コロナ前からリスケ中だと信保が厳しい

6月12日、政府による第2次補正予算が成立しました。

中小企業の資金繰り支援メニューとして主なものは、
・持続化給付金
・雇用調整助成金
・家賃支援給付金
といった給付金と、政府系と民間金融機関による実質無利子・無担保融資の2つになるでしょう。

持続化給付金は、1ヶ月以上待たされ対応が遅いと報道されましたが、当社が関与している先ではすべて申請してから2週間程度で振り込まれています。

ただ、雇用調整助成金はシステムトラブルや申請の煩雑さでやや遅れているようですし、家賃支援給付金はこれからです。そうなるとやはり融資に頼らなければなりません。

日本政策金融公庫や民間金融機関がコロナウイルス対応として始めた実質無利子・無担保融資は、依然として多数の申し込みがあります。

政府は、実質無利子・無担保融資の審査について、画一的な対応をしないよう金融機関には要請しています。もちろん、日本政策金融公庫、商工組合中央金庫、信用保証協会に対してもです。「融資(保証)審査に際しては、融資(保証)申込先の赤字や債務超過、貸出条件の変更といった形式的な事象のみで判断するのではなく、事業者の実情に応じて、最大限の配慮を行うこと」との文書を出し、対応を求めています。

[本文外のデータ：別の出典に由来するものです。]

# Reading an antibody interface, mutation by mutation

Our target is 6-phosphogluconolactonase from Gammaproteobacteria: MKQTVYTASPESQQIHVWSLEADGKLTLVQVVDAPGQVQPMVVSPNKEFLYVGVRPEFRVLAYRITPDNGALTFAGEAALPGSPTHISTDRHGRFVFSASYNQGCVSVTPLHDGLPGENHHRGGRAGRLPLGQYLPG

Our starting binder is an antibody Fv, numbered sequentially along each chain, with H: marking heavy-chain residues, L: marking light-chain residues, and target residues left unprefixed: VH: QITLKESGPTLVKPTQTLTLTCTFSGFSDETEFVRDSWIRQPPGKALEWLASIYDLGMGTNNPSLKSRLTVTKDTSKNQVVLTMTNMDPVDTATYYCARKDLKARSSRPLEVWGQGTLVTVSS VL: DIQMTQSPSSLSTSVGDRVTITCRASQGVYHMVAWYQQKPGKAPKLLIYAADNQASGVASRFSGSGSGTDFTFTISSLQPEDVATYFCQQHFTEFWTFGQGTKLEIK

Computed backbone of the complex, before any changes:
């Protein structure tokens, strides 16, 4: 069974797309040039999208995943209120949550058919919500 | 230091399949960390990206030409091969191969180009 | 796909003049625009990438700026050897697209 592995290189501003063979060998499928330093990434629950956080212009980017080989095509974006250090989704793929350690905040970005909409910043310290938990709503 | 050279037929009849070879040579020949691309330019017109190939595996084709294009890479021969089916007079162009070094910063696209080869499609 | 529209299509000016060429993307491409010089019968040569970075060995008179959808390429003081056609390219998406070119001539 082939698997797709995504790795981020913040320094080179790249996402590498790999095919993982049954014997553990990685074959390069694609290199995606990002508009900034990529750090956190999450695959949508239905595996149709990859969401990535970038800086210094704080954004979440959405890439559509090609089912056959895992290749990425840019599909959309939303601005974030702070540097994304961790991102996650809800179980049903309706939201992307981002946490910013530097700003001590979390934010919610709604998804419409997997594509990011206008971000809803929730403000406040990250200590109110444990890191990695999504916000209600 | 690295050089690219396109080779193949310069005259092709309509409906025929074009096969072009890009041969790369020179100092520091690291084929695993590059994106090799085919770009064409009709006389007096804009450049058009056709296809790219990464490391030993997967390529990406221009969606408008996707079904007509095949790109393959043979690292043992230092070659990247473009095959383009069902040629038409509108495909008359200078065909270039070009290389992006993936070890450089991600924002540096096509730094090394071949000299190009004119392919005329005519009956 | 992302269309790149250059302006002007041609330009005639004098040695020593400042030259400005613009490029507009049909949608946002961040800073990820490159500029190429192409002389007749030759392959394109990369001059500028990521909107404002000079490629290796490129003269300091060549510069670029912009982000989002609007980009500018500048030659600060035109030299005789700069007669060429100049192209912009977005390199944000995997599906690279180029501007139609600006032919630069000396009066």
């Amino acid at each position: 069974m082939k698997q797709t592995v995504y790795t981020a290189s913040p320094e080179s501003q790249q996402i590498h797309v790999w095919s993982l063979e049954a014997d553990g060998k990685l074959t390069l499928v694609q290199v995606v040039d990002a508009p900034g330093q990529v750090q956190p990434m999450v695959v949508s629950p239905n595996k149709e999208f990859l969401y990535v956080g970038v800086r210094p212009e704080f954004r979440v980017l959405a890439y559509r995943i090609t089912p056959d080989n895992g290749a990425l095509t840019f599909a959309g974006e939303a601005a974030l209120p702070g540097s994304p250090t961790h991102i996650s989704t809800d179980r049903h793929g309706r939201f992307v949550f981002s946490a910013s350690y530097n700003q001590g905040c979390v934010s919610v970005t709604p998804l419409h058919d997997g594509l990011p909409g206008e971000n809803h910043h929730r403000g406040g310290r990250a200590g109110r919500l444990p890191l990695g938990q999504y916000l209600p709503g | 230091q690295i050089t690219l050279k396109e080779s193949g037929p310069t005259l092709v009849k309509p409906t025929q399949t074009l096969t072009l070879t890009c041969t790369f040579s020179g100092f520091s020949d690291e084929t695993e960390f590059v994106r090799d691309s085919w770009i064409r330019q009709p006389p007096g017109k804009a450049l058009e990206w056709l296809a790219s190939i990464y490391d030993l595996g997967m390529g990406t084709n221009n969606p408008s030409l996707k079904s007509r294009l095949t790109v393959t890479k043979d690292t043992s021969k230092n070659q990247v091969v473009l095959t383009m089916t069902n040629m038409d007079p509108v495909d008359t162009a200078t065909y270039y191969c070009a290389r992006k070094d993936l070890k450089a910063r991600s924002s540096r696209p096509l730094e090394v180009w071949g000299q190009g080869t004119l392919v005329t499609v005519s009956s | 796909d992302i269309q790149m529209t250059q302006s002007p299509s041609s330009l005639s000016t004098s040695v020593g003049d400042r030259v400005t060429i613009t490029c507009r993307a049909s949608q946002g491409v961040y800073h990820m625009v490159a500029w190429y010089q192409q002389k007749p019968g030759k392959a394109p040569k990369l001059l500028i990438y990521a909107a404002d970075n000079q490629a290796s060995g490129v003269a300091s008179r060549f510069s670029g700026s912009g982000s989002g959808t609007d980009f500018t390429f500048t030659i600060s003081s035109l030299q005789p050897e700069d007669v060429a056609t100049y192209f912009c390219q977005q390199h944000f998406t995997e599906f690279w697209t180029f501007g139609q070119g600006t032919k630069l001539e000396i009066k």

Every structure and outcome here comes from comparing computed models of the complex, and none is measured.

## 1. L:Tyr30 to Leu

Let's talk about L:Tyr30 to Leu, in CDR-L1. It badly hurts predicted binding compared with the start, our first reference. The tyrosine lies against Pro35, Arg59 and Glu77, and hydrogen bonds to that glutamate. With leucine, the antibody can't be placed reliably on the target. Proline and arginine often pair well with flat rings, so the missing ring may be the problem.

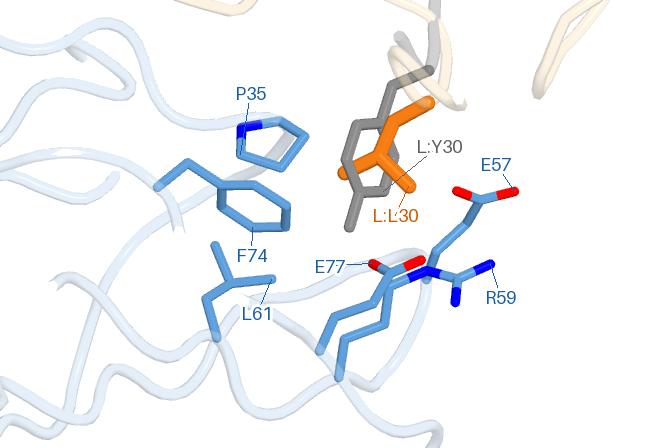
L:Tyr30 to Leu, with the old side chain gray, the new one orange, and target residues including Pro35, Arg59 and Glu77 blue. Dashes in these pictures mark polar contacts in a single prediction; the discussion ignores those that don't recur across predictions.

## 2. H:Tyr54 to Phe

確かに政府系金融機関はその要請に応じての対応を感じますが、(私だけかもしれませんが)信用保証協会については、通常の審査対応に近いと感じることがあります。

特にコロナウイルス発生前にリスケジュールをした企業は、この実質無利子・無担保融資を受けられない(受けにくい)のです。そう感じるあるいは経験した経営者や金融機関行職員もいらっしゃるのではないでしょうか。

民間金融機関から実質無利子・無担保融資を受けるには、信用保証協会の審査を通過する必要があるわけですが、リスケジュール中だと厳しいし、さらに経営改善の進捗状況が芳しくないとより困難になっているようです。

しかし、日本政策金融公庫はとりあえずリスケジュールのことは置いといて審査をしてくれる、というのが私の経験です。

確かにコロナ感染拡大によって業績が悪化したのなら、落ち着いたら改善すると考えられますし、コロナ前から業績が悪いのでは経営改善が難しいと判断する考えも理解はできます。ただ、リスケ中というだけで門前払いではなく、信用保証協会にはもう少し支援をしてもらいたいですね。

もちろん私が経験した範囲の話です。信用保証協会は全国にありますし対応は異なるでしょう。「当社も厳しかった」逆に「うちは優しい対応をしてくれた」など様々でしょうが、全体的にはやや厳しいようです。

リスケジュール中の中小企業は政府系金融機関をメインに考え、それが難しいのであれば、信用保証協会が少しでも前向きになるよう、求められていない経営資料であっても作成し提出しましょう。